Multifractal Analysis: From Theory to Applications and Back (14w5045)

Organizers

(CNRS, ENS de Lyon)

(Université Paris est Créteil)

(Universidad de Buenos Aires)

Vladas Pipiras (University of North Carolina - Chapel Hill)

Description

The Banff International Research Station will host the "Multifractal Analysis: From Theory to Applications and Back " workshop from February 23rd to February 28th, 2014.

Many real-life objects are highly irregular, especially when examined up close.
For example, these could be natural,
medical or texture images taken at high resolution.
They could also be the measurements of a stock price,
wind
velocity in a turbulent flow or rainfall, showing extremely high
irregularity when recorded in time or space.
Multifractals are mathematical models capturing and
characterizing several forms of such regularity (or irregularity).
If fractals are characterized by a single regularity exponent, multifractals
are now associated with a range of such regularity exponents.
Understanding and knowing the regularity structure of an object
could and have been used for classification, model building,
testing of hypotheses, and other critical data analysis tasks.
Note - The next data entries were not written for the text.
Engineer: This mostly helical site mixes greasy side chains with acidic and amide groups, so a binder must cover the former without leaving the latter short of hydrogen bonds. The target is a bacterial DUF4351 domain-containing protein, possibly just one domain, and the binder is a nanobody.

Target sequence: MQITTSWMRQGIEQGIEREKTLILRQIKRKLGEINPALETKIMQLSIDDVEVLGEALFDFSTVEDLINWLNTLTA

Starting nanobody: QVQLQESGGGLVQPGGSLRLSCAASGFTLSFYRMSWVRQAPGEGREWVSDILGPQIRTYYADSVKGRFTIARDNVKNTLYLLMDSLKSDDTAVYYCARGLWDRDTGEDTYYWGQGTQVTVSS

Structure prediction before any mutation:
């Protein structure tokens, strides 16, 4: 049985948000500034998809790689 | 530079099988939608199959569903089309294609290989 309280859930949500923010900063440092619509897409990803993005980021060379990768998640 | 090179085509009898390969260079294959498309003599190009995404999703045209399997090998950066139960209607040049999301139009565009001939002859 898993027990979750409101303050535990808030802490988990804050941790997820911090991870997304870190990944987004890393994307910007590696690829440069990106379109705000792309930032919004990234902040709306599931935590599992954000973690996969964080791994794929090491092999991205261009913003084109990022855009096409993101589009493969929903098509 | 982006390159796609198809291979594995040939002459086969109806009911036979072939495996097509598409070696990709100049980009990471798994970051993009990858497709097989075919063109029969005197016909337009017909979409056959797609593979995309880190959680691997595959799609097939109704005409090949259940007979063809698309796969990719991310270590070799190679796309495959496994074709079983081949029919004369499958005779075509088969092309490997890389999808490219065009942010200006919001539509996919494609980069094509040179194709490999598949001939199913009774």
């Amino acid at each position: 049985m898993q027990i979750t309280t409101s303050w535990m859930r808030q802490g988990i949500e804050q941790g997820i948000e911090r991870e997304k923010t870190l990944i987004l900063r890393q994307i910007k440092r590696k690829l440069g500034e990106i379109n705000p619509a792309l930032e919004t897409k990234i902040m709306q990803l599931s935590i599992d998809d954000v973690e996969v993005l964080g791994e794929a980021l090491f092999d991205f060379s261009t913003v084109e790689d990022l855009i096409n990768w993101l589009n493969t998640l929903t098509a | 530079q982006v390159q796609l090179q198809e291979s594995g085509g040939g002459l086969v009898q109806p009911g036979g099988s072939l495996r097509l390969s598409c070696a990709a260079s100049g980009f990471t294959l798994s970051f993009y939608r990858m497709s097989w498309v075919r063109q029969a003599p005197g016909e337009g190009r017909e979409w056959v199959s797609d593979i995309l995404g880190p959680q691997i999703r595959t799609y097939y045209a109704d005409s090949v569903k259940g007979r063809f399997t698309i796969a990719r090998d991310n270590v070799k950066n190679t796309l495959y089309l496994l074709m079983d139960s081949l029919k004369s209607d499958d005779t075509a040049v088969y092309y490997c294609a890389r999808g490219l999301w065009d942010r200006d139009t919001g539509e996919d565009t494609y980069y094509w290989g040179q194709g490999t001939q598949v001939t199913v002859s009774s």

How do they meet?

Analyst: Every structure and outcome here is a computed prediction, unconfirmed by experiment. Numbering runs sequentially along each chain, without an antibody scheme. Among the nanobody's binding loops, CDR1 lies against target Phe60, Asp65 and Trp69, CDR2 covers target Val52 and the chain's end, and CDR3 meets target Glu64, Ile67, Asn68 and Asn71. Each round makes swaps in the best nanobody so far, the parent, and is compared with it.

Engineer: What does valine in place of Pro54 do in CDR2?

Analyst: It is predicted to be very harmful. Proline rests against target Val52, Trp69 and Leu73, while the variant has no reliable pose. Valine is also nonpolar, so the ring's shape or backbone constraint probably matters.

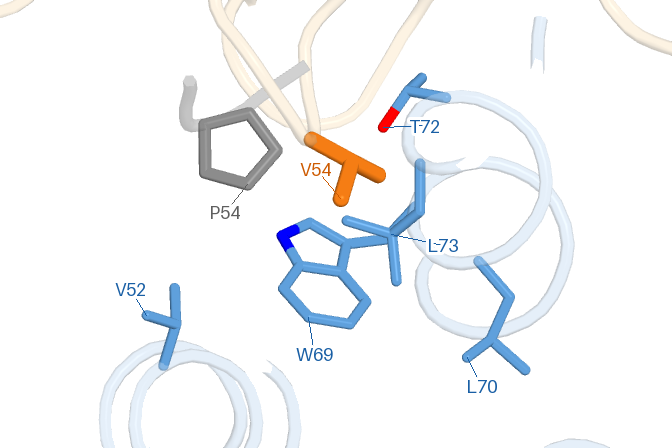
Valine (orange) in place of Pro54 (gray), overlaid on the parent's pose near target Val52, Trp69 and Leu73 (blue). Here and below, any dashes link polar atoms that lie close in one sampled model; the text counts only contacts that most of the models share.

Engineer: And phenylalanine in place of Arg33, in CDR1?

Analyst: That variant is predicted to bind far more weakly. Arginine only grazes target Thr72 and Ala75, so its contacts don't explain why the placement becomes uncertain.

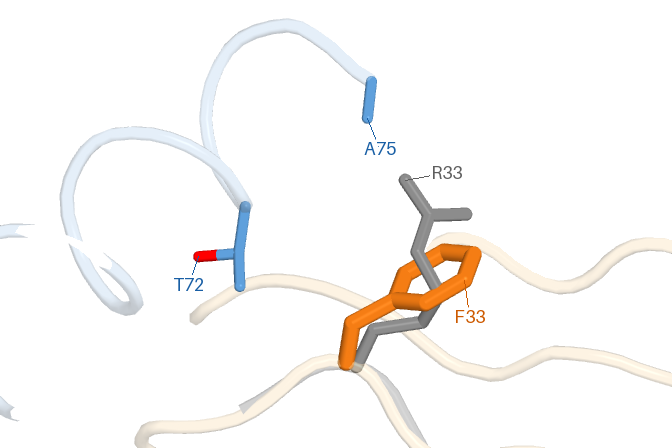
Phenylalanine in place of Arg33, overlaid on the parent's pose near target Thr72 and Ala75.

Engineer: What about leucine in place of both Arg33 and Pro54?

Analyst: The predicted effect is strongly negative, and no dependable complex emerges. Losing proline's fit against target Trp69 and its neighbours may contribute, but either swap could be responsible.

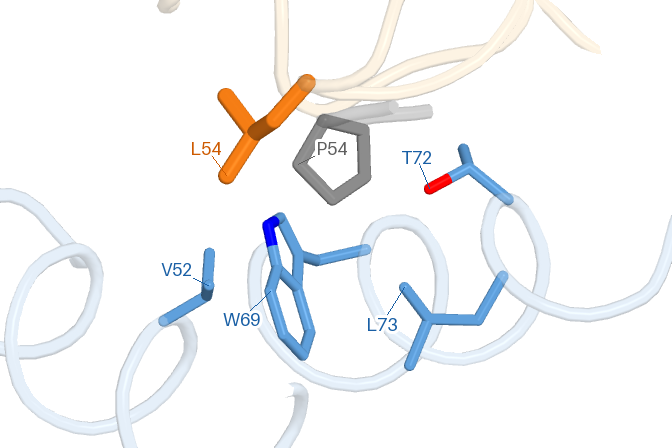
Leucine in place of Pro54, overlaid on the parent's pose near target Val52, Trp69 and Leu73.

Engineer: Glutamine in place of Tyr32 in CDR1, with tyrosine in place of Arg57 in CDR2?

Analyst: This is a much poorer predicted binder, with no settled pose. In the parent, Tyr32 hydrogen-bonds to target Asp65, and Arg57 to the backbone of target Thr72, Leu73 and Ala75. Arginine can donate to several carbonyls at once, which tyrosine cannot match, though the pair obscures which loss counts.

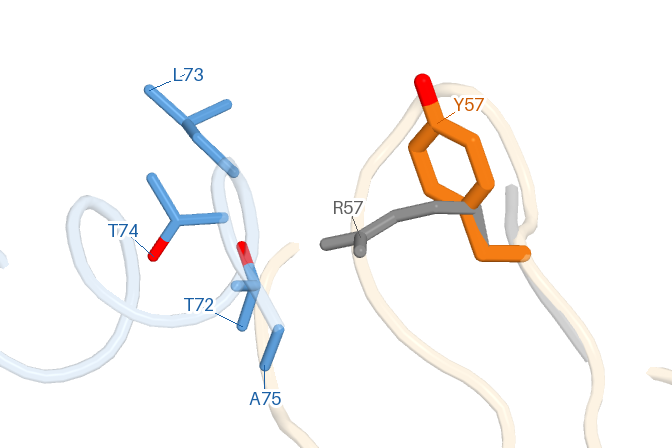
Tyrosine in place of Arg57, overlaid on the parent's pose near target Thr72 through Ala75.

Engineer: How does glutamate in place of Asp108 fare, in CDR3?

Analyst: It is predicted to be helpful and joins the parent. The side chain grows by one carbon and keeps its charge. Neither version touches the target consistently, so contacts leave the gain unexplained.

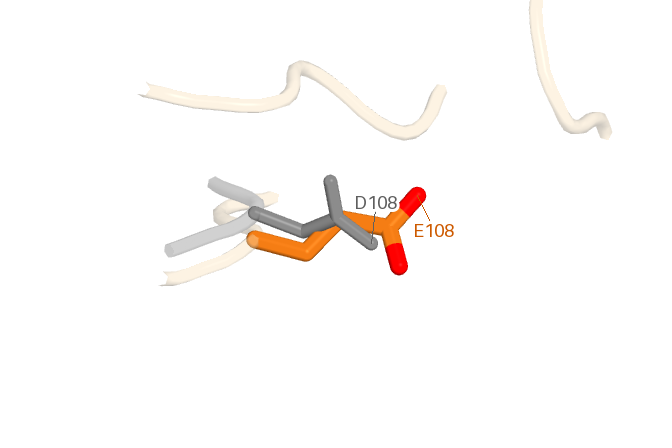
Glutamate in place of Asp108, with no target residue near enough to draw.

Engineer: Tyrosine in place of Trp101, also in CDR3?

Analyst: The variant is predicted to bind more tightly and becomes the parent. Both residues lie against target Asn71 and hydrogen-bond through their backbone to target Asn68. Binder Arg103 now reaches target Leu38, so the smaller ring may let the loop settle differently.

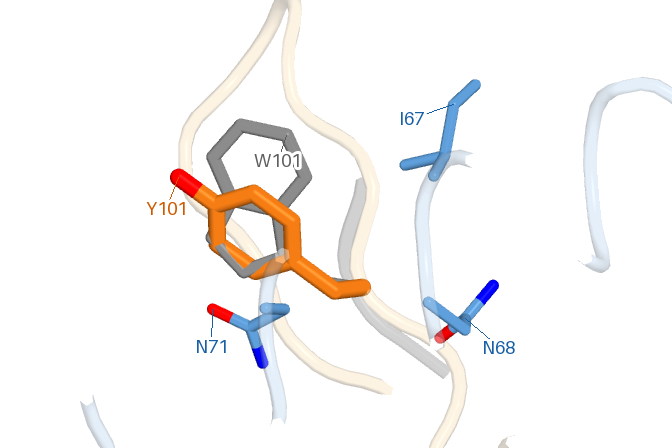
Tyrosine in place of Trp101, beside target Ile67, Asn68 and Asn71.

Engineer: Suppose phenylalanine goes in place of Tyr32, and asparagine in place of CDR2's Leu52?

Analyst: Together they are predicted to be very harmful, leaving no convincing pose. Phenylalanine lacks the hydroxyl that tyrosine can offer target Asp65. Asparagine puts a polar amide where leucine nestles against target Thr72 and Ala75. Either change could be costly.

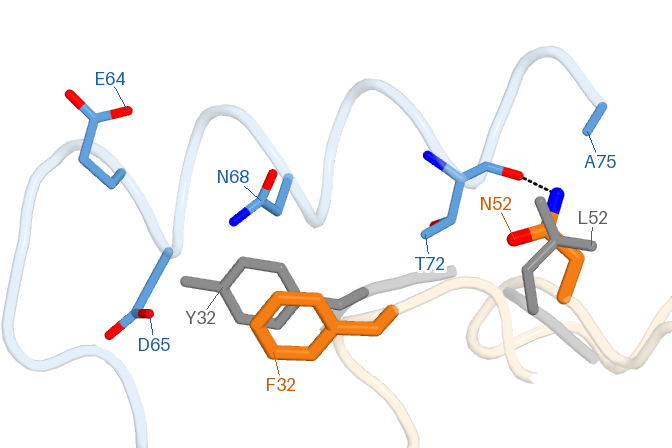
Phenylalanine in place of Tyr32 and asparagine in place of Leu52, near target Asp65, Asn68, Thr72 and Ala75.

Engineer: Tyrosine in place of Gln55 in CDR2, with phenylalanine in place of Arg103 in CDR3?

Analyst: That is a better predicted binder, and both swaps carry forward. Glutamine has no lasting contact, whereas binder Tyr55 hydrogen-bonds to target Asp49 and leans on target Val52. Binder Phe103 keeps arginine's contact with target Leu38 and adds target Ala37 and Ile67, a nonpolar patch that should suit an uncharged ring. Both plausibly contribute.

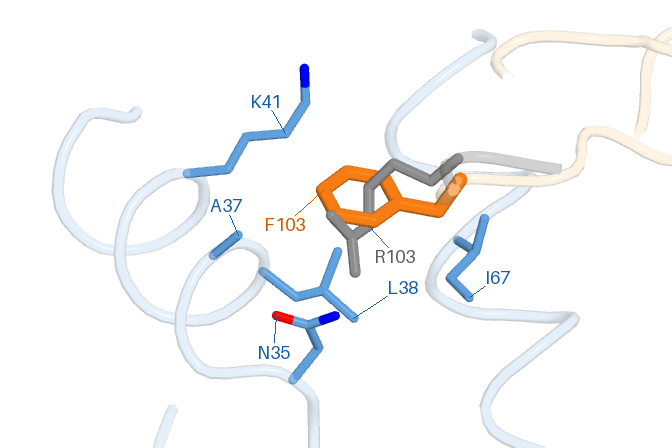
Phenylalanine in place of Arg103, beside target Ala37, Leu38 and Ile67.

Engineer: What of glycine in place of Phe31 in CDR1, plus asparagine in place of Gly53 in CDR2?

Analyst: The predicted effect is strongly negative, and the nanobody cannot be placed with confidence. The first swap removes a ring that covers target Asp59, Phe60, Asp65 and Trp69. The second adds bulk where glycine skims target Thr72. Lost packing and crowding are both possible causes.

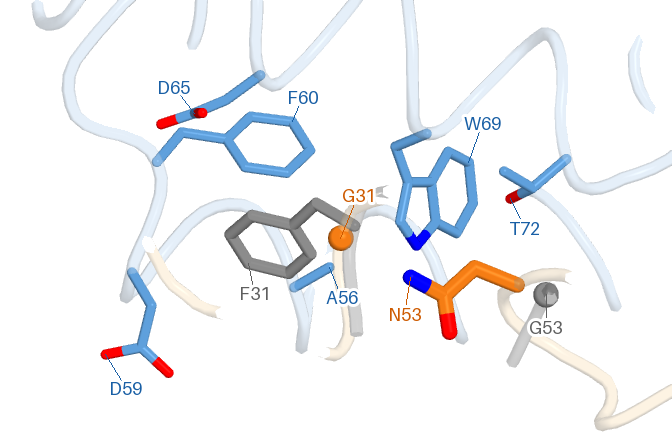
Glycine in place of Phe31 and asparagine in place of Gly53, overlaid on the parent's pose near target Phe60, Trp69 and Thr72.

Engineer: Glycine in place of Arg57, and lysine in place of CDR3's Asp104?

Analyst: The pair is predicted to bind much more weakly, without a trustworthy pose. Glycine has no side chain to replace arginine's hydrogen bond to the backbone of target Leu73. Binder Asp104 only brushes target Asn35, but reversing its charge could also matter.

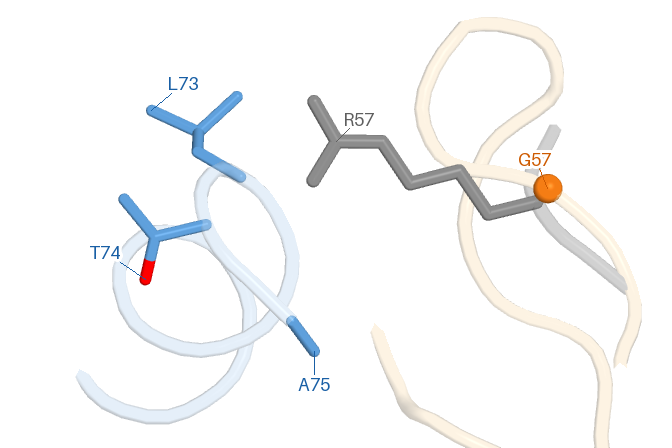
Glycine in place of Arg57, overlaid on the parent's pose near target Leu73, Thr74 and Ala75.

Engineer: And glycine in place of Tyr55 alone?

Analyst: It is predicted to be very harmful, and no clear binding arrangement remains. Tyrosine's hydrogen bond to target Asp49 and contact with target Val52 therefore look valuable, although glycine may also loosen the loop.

Multifractal analysis is an emerging field that aims to provide tools for
the practical analysis and modeling of
data exhibiting multifractal properties, and to build a
mathematical theory for the underlying phenomenon.
It finds its roots and is of growing interest in at least
three communities: First, functional analysis and
geometric measure theory which are theoretical mathematics,
second, probabilistic and statistical modeling,
and third, signal and image processing, and applications at large.
The goal of the workshop is to gather a selected group of
interested experts from these
communities in order to foster cross-fertilization and knowledge
transfer between the communities, to identify
open and key issues in multifractal analysis, and to serve
as the starting point of new collaborations to tackle these issues.

The Banff International Research Station for Mathematical Innovation and Discovery (BIRS) is a collaborative Canada-US-Mexico venture that provides an environment for creative interaction as well as the exchange of ideas, knowledge, and methods within the Mathematical Sciences, with related disciplines and with industry. The research station is located at The Banff Centre in Alberta and is supported by Canada's Natural Science and Engineering Research Council (NSERC), the U.S. National Science Foundation (NSF), Alberta's Advanced Education and Technology, and Mexico's Consejo Nacional de Ciencia y Tecnología (CONACYT).